#install.packages('faraway')
library(faraway)
data(teengamb)
summary(teengamb)
## sex status income verbal
## Min. :0.0000 Min. :18.00 Min. : 0.600 Min. : 1.00
## 1st Qu.:0.0000 1st Qu.:28.00 1st Qu.: 2.000 1st Qu.: 6.00
## Median :0.0000 Median :43.00 Median : 3.250 Median : 7.00
## Mean :0.4043 Mean :45.23 Mean : 4.642 Mean : 6.66
## 3rd Qu.:1.0000 3rd Qu.:61.50 3rd Qu.: 6.210 3rd Qu.: 8.00
## Max. :1.0000 Max. :75.00 Max. :15.000 Max. :10.00
## gamble
## Min. : 0.0
## 1st Qu.: 1.1
## Median : 6.0
## Mean : 19.3
## 3rd Qu.: 19.4
## Max. :156.0
teengamb$sex <- factor(teengamb$sex)
teengamb[1:5,]
## sex status income verbal gamble
## 1 1 51 2.0 8 0.0
## 2 1 28 2.5 8 0.0
## 3 1 37 2.0 6 0.0
## 4 1 28 7.0 4 7.3
## 5 1 65 2.0 8 19.6
levels(teengamb$sex) <- c('male', 'female')
summary(teengamb$sex)
## male female
## 28 19
hist(teengamb$status, breaks=20)
hist(teengamb$income, breaks=20)
hist(teengamb$verbal, breaks=20)
plot(gamble ~ status, teengamb)
So it seems that there is a negative correlation between these two variables.

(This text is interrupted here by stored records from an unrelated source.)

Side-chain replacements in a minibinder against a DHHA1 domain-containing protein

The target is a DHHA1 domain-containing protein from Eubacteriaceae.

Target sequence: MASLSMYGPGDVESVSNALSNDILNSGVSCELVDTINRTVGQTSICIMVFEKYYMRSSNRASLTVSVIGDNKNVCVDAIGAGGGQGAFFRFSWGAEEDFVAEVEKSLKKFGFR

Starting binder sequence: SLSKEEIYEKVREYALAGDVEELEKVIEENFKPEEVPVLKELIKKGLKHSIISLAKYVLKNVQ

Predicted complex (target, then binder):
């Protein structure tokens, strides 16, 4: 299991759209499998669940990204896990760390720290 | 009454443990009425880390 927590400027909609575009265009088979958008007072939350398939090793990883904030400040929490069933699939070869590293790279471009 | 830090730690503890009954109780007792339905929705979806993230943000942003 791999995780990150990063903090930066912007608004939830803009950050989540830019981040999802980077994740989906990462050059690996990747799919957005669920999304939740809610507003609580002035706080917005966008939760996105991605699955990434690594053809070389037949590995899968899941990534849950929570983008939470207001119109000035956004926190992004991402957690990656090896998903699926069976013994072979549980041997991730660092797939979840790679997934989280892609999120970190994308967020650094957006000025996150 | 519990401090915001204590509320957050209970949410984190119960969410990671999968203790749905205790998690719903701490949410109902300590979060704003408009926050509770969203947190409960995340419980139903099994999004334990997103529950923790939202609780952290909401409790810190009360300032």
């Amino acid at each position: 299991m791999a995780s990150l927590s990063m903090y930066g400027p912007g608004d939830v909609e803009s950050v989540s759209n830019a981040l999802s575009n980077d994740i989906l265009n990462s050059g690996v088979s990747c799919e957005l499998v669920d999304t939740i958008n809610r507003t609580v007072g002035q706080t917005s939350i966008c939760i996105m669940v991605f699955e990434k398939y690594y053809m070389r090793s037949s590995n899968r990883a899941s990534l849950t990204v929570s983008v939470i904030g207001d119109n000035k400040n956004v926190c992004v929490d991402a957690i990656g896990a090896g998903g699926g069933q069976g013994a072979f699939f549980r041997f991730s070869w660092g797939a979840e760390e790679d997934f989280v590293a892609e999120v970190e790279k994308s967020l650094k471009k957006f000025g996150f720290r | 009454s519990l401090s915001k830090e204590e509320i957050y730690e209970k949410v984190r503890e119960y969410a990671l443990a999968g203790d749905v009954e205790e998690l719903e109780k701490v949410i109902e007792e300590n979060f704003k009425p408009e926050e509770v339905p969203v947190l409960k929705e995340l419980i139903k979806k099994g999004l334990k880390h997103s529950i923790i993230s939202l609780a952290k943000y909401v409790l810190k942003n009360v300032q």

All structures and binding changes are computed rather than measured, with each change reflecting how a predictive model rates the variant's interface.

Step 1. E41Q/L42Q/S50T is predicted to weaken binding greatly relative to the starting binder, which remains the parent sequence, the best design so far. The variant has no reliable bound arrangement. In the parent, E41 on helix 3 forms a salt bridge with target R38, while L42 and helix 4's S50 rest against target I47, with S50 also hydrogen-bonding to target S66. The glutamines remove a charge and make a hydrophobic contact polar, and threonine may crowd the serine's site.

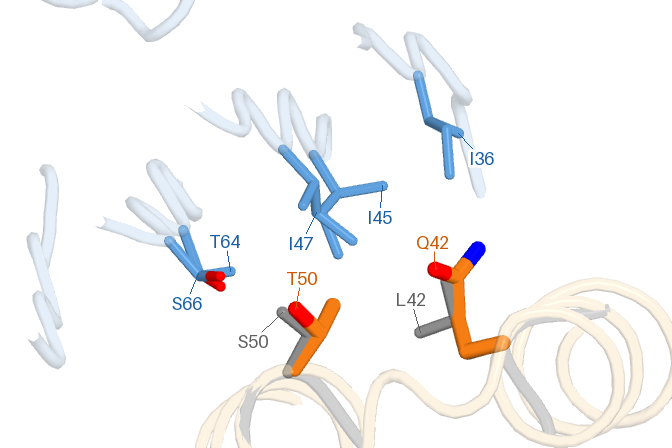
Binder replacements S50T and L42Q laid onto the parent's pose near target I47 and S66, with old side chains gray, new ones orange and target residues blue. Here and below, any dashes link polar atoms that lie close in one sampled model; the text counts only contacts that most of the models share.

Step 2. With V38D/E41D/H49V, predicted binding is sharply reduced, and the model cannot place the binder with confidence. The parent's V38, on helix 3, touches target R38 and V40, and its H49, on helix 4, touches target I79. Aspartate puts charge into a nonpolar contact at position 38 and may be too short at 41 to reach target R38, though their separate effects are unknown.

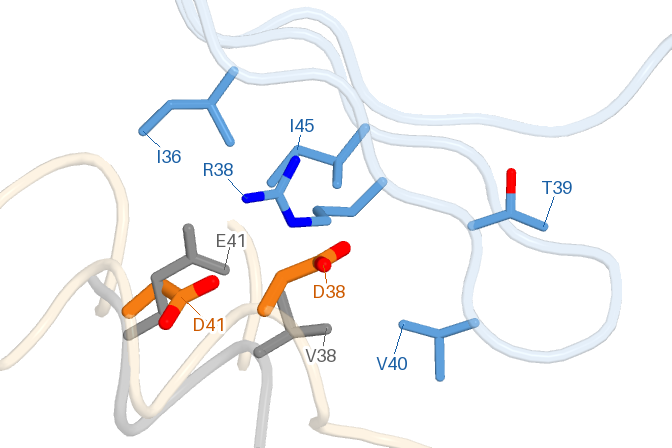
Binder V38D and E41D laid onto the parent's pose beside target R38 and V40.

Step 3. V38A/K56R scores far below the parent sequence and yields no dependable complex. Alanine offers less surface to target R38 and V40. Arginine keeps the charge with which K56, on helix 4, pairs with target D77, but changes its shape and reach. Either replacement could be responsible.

plot(gamble ~ income, teengamb)
So it seems that there is a positive correlation between these two variables.
plot(gamble ~ verbal, teengamb)
So it seems that there is a negative correlation between these two variables.
plot(gamble ~ sex, teengamb)
So it seems that in general males are more likely to put more money on gambling.